To do:
Reproduce, character for character, the entries from their opening line through the line with "The target's sequence".

The input:
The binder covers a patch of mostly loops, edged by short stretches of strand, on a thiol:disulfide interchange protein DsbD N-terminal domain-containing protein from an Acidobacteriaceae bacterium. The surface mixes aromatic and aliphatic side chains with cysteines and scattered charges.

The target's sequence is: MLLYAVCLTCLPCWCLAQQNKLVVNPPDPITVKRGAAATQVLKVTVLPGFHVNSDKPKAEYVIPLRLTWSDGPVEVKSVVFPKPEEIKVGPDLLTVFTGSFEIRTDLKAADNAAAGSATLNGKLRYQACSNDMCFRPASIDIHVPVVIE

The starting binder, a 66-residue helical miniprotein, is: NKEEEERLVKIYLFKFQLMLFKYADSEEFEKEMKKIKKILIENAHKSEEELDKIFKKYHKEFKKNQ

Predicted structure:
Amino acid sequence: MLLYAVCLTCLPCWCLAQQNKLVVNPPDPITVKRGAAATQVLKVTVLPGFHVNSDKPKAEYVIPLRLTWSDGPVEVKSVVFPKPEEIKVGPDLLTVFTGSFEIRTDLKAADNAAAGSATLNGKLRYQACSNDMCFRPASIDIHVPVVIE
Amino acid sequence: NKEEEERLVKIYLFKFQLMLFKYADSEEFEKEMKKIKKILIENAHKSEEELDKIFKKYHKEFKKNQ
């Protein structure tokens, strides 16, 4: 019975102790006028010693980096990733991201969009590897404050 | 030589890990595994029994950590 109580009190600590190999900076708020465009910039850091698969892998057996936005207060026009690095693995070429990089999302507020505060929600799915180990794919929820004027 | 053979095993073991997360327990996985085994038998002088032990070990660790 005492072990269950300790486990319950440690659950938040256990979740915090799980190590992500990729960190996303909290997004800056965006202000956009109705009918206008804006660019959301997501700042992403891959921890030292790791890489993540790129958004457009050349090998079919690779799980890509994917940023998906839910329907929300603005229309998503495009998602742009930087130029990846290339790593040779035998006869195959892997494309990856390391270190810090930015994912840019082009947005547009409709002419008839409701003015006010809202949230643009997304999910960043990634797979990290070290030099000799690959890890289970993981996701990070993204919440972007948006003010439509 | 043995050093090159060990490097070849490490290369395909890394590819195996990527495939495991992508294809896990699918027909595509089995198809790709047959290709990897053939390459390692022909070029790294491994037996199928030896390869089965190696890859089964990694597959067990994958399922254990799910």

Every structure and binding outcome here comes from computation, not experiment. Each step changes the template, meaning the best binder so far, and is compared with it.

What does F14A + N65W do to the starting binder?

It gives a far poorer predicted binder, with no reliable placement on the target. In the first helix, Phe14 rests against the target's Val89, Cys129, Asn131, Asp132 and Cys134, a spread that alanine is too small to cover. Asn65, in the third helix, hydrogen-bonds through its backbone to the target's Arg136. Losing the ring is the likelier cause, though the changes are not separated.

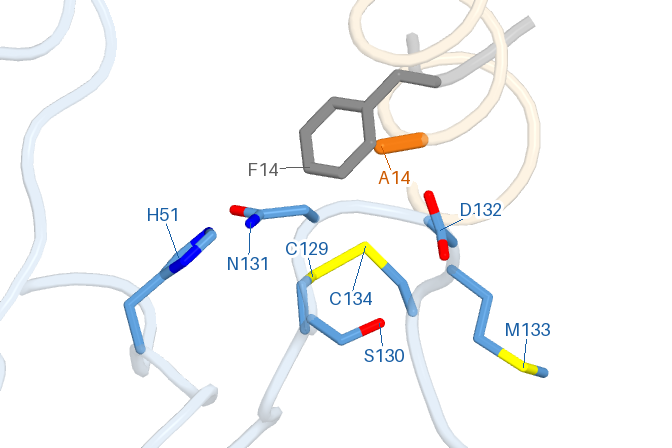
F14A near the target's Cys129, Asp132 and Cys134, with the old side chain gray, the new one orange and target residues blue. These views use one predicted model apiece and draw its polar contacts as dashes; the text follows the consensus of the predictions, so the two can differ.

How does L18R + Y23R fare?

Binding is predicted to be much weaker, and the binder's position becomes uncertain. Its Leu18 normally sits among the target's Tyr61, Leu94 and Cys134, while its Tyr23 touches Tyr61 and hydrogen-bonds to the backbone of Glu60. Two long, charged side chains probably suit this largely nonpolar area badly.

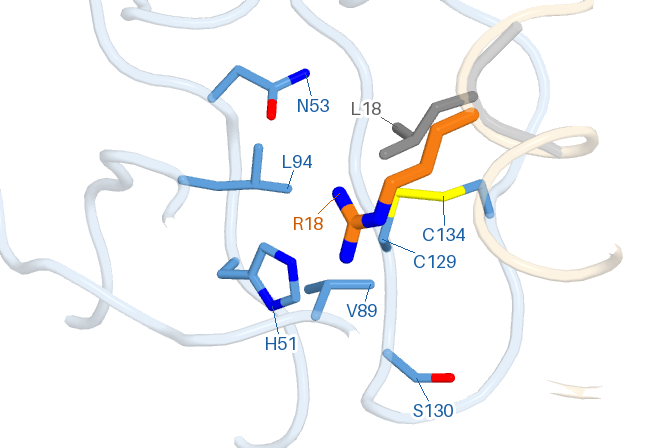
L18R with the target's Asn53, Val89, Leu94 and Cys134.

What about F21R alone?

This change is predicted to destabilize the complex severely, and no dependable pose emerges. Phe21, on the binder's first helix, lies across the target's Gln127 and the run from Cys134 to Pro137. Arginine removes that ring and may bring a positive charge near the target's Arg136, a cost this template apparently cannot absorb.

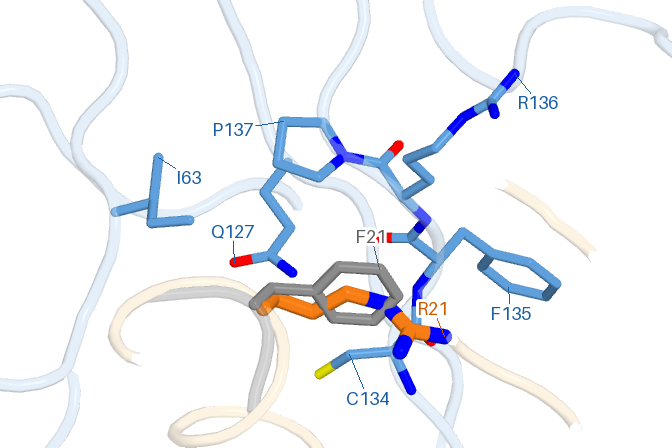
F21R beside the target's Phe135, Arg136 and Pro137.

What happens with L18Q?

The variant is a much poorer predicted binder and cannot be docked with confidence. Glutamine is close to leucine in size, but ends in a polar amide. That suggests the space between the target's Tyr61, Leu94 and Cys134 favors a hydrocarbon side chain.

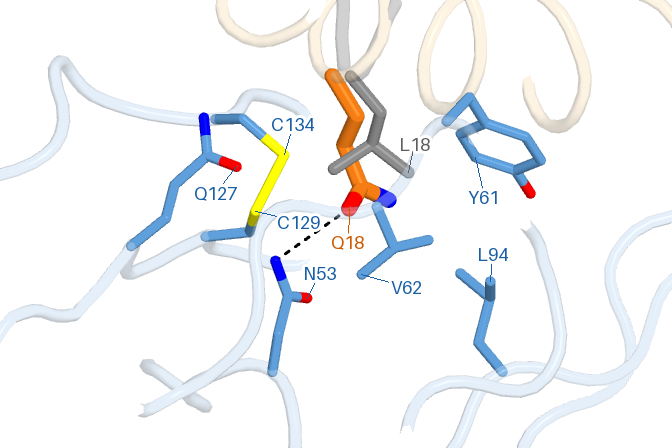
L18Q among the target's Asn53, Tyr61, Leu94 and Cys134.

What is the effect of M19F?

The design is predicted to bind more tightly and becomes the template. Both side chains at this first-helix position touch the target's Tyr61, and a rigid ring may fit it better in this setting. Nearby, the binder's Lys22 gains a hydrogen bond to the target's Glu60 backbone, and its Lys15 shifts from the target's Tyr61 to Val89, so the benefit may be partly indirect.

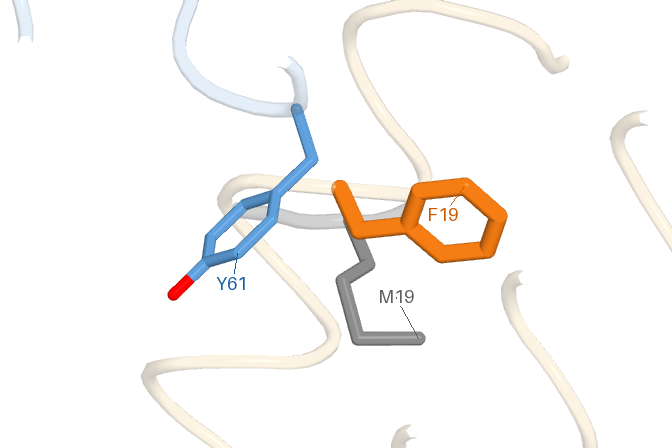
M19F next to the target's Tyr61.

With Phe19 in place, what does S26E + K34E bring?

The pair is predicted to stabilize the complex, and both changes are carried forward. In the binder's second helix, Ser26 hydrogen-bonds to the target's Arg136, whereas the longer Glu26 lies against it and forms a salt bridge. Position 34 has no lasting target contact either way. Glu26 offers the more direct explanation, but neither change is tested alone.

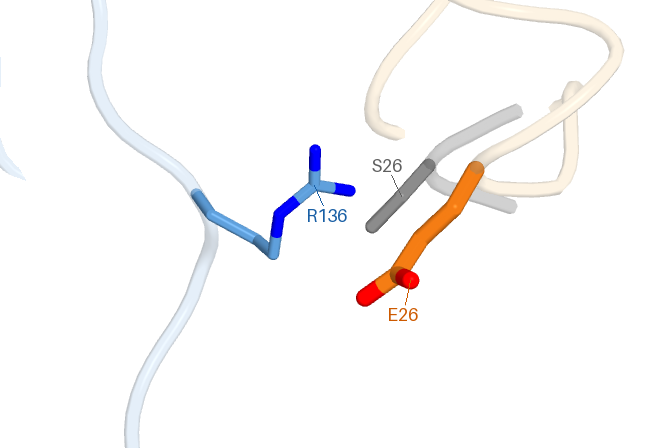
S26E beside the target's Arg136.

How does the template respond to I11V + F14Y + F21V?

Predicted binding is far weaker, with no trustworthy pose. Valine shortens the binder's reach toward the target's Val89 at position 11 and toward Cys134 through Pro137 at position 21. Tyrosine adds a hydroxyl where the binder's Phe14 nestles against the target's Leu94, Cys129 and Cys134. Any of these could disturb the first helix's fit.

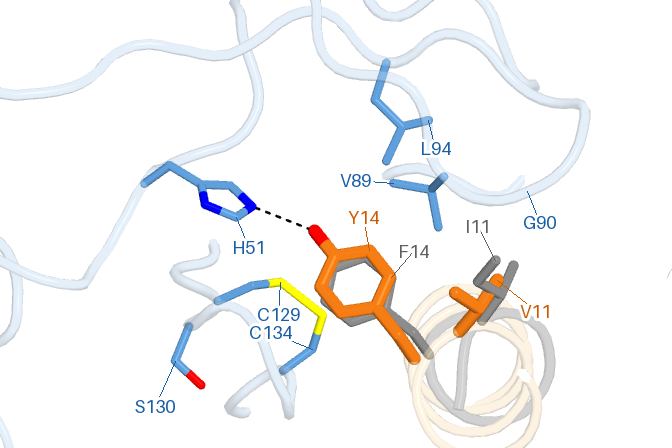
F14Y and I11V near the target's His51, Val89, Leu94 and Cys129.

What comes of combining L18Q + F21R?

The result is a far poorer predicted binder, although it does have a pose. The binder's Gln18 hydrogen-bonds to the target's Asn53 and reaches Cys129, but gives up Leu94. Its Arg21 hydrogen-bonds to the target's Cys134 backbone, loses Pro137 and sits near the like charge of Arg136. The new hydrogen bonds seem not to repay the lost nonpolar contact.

Written response:
The binder covers a patch of mostly loops, edged by short stretches of strand, on a thiol:disulfide interchange protein DsbD N-terminal domain-containing protein from an Acidobacteriaceae bacterium. The surface mixes aromatic and aliphatic side chains with cysteines and scattered charges.

The target's sequence is: MLLYAVCLTCLPCWCLAQQNKLVVNPPDPITVKRGAAATQVLKVTVLPGFHVNSDKPKAEYVIPLRLTWSDGPVEVKSVVFPKPEEIKVGPDLLTVFTGSFEIRTDLKAADNAAAGSATLNGKLRYQACSNDMCFRPASIDIHVPVVIE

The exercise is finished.